Purpose: Past literature has reported metabolic syndrome (MetS) to complicate postoperative care in patients undergoing various surgical procedures. We sought to analyze the impact of MetS on 30-day outcomes following hip fracture surgeries in the geriatric population.
Materials and methods: The 2015-2016 ACS-NSQIP database was queried for patients undergoing hip fracture repair using CPT codes for total hip arthroplasty (27130), hemiarthroplasty (27125) and open reduction internal fixation (27236, 27244, 27245). Only patients ≥ 65 years of age undergoing surgery due to a traumatic hip fracture were included in the study. MetS was defined using preset criteria used by other NSQIP studies as the presence of-(1) diabetes mellitus AND (2) hypertension requiring medication AND (3) BMI ≥ 30 kg/m2.

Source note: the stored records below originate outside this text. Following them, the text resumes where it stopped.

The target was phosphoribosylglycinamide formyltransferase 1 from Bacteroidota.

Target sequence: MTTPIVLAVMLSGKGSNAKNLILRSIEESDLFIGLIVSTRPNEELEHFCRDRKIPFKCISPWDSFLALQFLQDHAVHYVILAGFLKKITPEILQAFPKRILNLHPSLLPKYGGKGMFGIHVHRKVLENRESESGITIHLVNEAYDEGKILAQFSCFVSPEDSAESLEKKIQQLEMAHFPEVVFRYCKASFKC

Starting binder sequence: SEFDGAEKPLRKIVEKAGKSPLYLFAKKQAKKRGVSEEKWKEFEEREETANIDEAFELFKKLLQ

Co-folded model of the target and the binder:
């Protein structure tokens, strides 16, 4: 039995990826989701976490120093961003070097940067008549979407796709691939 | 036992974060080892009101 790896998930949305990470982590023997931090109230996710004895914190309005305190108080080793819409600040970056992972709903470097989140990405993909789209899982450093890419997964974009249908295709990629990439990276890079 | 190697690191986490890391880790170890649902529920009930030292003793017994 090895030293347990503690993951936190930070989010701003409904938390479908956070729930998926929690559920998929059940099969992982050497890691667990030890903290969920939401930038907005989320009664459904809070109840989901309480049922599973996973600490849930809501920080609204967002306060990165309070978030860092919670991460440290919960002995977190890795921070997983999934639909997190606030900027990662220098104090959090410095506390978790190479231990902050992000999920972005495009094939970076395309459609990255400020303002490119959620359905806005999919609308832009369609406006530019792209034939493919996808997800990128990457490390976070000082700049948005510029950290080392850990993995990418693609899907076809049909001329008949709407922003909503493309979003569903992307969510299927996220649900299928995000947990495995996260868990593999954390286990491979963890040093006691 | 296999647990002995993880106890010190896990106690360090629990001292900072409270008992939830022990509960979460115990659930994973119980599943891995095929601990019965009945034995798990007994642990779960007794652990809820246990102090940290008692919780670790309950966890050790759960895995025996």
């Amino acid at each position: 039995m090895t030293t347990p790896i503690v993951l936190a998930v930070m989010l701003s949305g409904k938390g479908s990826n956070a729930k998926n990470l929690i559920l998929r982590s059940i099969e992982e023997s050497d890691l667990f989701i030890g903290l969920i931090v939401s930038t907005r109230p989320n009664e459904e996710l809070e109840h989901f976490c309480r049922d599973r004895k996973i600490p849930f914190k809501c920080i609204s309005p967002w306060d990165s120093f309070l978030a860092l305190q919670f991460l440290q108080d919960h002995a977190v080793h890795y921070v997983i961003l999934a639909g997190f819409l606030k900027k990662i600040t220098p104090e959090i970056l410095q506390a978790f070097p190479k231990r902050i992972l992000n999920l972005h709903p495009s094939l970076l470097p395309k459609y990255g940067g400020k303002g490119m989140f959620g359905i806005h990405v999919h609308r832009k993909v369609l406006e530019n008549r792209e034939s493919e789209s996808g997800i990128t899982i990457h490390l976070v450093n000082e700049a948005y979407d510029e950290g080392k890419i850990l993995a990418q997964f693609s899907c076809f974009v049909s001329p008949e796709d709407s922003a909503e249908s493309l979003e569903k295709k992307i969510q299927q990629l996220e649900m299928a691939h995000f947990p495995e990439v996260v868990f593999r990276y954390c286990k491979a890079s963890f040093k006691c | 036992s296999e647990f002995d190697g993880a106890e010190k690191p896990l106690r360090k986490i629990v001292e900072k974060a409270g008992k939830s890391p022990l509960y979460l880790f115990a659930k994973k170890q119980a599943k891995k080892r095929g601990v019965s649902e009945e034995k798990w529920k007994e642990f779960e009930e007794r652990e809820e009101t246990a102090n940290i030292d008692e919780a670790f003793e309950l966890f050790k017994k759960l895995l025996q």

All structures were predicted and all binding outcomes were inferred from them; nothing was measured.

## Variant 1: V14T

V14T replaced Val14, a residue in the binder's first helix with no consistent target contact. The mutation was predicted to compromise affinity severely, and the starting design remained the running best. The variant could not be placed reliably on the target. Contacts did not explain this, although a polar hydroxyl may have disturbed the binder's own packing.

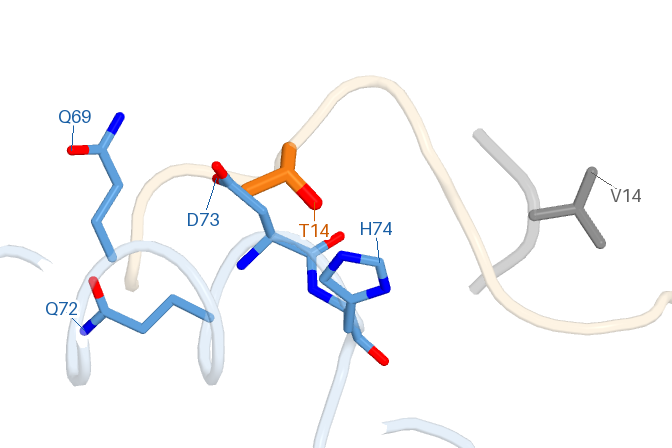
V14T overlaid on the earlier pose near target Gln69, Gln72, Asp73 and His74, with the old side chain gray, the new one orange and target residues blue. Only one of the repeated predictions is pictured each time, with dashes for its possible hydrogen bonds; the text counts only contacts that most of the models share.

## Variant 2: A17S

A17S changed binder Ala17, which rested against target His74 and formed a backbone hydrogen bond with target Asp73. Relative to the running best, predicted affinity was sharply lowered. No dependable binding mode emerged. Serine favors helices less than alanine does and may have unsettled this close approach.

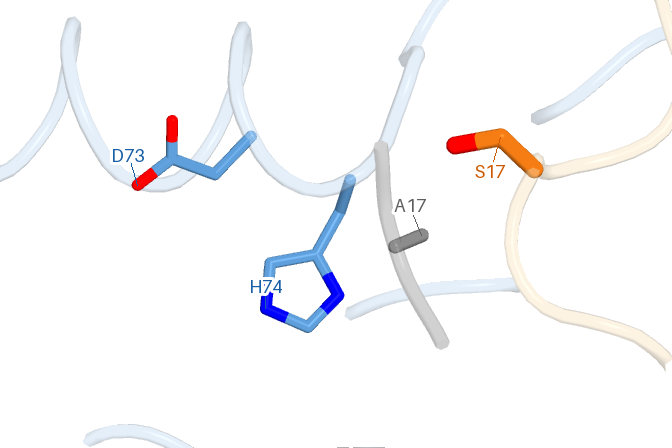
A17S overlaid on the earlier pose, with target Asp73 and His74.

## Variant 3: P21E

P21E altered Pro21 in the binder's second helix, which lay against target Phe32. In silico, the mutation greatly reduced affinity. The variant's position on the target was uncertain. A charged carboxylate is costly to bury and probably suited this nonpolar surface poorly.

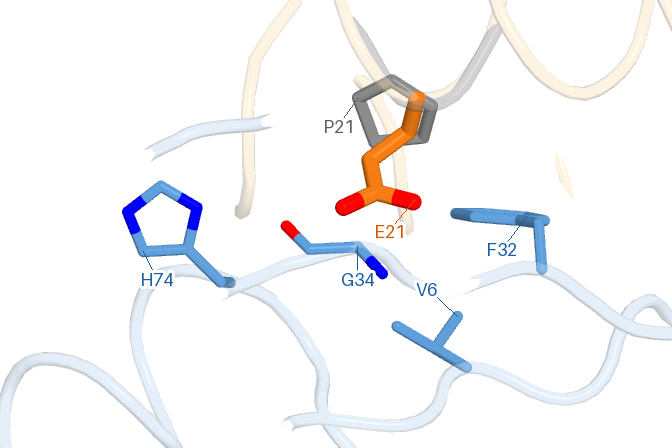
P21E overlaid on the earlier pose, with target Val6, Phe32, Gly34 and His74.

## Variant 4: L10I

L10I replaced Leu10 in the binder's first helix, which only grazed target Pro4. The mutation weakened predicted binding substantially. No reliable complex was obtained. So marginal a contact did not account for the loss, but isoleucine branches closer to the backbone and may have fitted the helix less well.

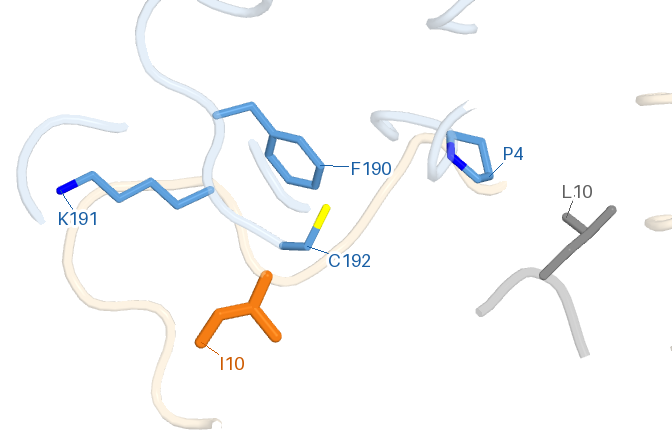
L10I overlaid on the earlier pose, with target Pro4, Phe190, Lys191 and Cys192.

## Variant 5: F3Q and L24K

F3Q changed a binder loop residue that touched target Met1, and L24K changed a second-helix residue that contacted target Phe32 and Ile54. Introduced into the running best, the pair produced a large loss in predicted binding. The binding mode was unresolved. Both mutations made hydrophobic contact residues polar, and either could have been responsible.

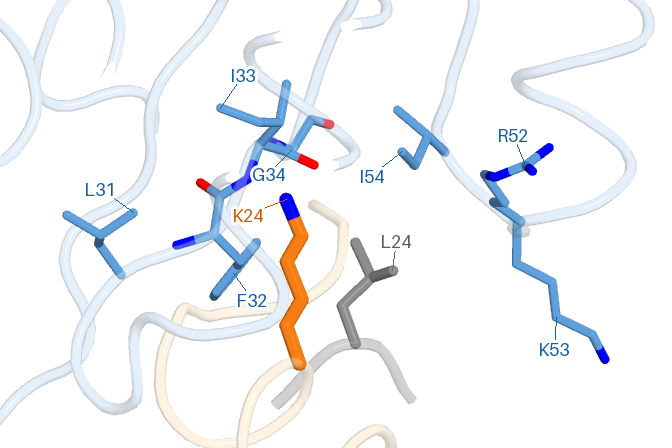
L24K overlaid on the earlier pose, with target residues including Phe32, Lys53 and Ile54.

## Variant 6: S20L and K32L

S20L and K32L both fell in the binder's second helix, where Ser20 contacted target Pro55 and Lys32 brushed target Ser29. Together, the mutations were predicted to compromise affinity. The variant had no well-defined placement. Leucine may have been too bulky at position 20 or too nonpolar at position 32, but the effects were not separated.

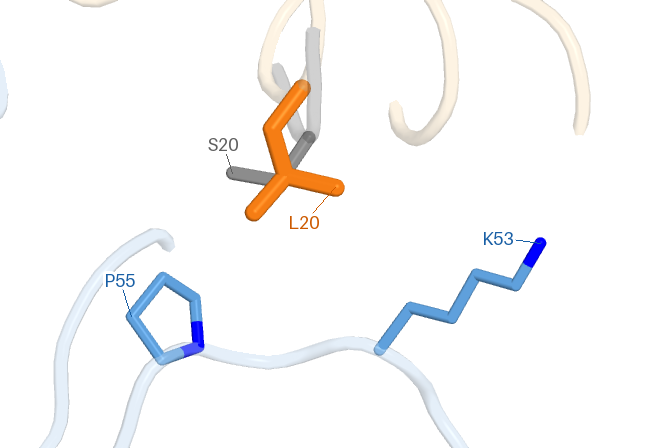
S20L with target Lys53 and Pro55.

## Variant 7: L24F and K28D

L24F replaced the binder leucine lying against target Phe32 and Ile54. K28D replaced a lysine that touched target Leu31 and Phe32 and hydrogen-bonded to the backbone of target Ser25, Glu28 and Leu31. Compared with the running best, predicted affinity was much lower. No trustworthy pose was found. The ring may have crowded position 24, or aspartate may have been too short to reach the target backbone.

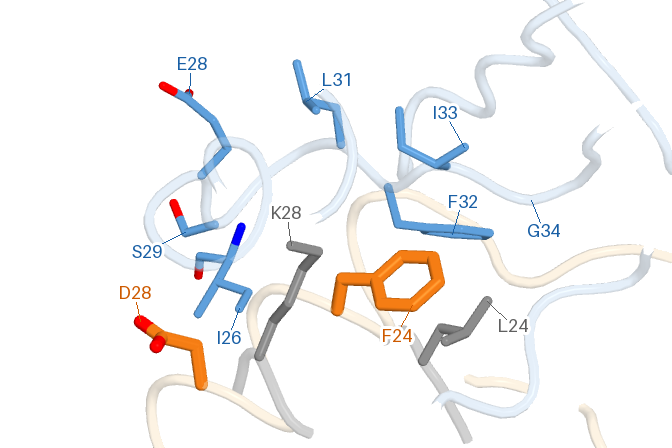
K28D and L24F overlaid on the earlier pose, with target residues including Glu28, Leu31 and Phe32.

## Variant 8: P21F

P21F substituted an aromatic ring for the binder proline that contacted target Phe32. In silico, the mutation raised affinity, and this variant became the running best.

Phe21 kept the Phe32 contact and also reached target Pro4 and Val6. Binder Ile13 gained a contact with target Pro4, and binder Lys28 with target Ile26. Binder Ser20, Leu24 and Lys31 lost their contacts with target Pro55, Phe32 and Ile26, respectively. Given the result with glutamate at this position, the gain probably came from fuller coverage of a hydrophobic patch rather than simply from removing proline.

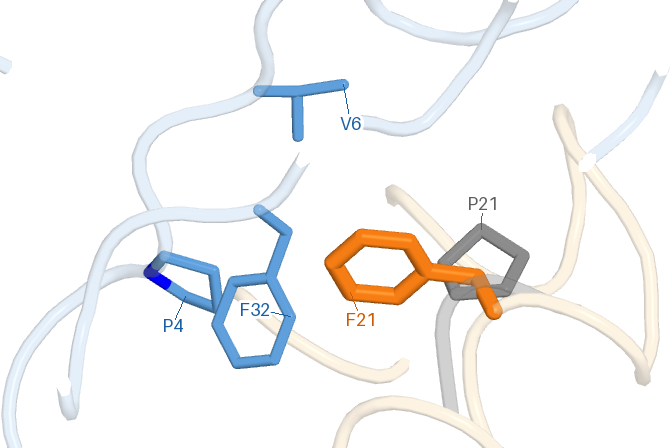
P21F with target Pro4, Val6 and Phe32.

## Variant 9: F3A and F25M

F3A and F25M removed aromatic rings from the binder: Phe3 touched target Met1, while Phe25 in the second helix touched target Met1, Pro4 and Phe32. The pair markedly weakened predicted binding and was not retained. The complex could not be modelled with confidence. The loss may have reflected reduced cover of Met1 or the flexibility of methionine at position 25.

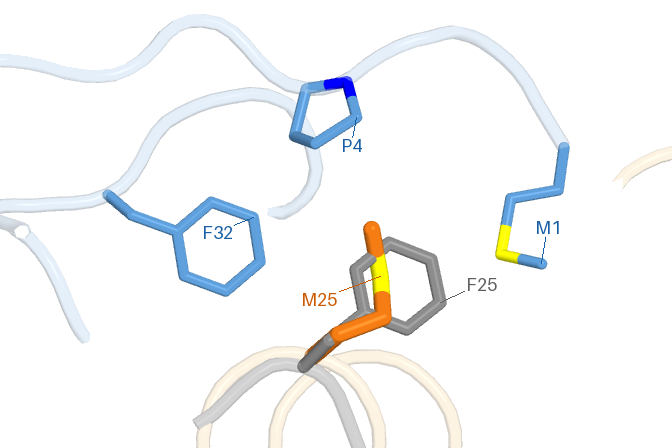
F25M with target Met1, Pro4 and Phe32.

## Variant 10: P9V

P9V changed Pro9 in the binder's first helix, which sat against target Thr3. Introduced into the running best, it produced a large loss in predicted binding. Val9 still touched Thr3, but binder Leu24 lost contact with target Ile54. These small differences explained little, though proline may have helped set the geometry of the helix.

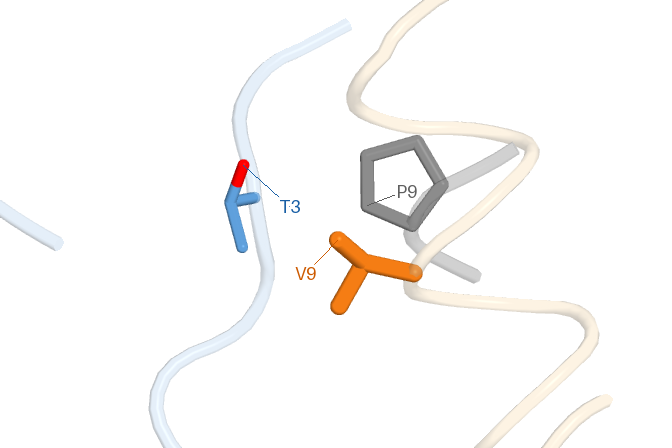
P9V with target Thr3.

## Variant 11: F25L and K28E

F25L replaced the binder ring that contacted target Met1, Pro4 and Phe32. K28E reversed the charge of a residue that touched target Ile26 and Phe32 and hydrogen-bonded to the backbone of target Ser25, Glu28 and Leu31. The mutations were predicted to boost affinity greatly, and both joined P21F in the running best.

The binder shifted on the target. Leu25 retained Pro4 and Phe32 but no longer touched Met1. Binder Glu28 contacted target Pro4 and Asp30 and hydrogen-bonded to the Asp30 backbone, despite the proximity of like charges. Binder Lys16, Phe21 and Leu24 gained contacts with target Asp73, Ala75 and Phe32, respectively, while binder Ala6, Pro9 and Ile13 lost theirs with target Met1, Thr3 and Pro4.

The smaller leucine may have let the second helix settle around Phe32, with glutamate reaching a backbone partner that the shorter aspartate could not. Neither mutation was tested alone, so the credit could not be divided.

Results: Out of 31,621 patients, a total of 1388 (4.4%) geriatric patients with MetS underwent hip fracture surgery. Following adjusted analysis, the presence of MetS was associated with higher odds of a prolonged length of stay > 5 days (OR 1.14 [95% CI 1.01-1.29]; p = 0.031), deep SSI (OR 2.48 [95% CI 1.20-5.14]; p = 0.014), progressive renal insufficiency (OR 3.27 [95% CI 1.98-5.42]; p < 0.001), acute renal failure (OR 2.08 [95% CI 1.04-4.15]; p = 0.038), urinary tract infection (OR 1.43 [95% CI 1.12-1.81]; p = 0.004), 30-day readmissions (OR 1.28 [95% CI 1.08-1.52]; p = 0.005) and a non-home discharge (OR 1.42 [95% CI 1.18-1.71]; p < 0.001).
Conclusion: MetS is associated with a significantly increased risk of several postoperative complications, readmissions and non-home discharge dispositions. Providers can utilize these data to promote the need for better perioperative care in these high-risk patients.
Keywords: Complications; Geriatric; Hip fracture; MetS; Metabolic syndrome; NSQIP; Outcomes; Readmissions; Repair; Surgery.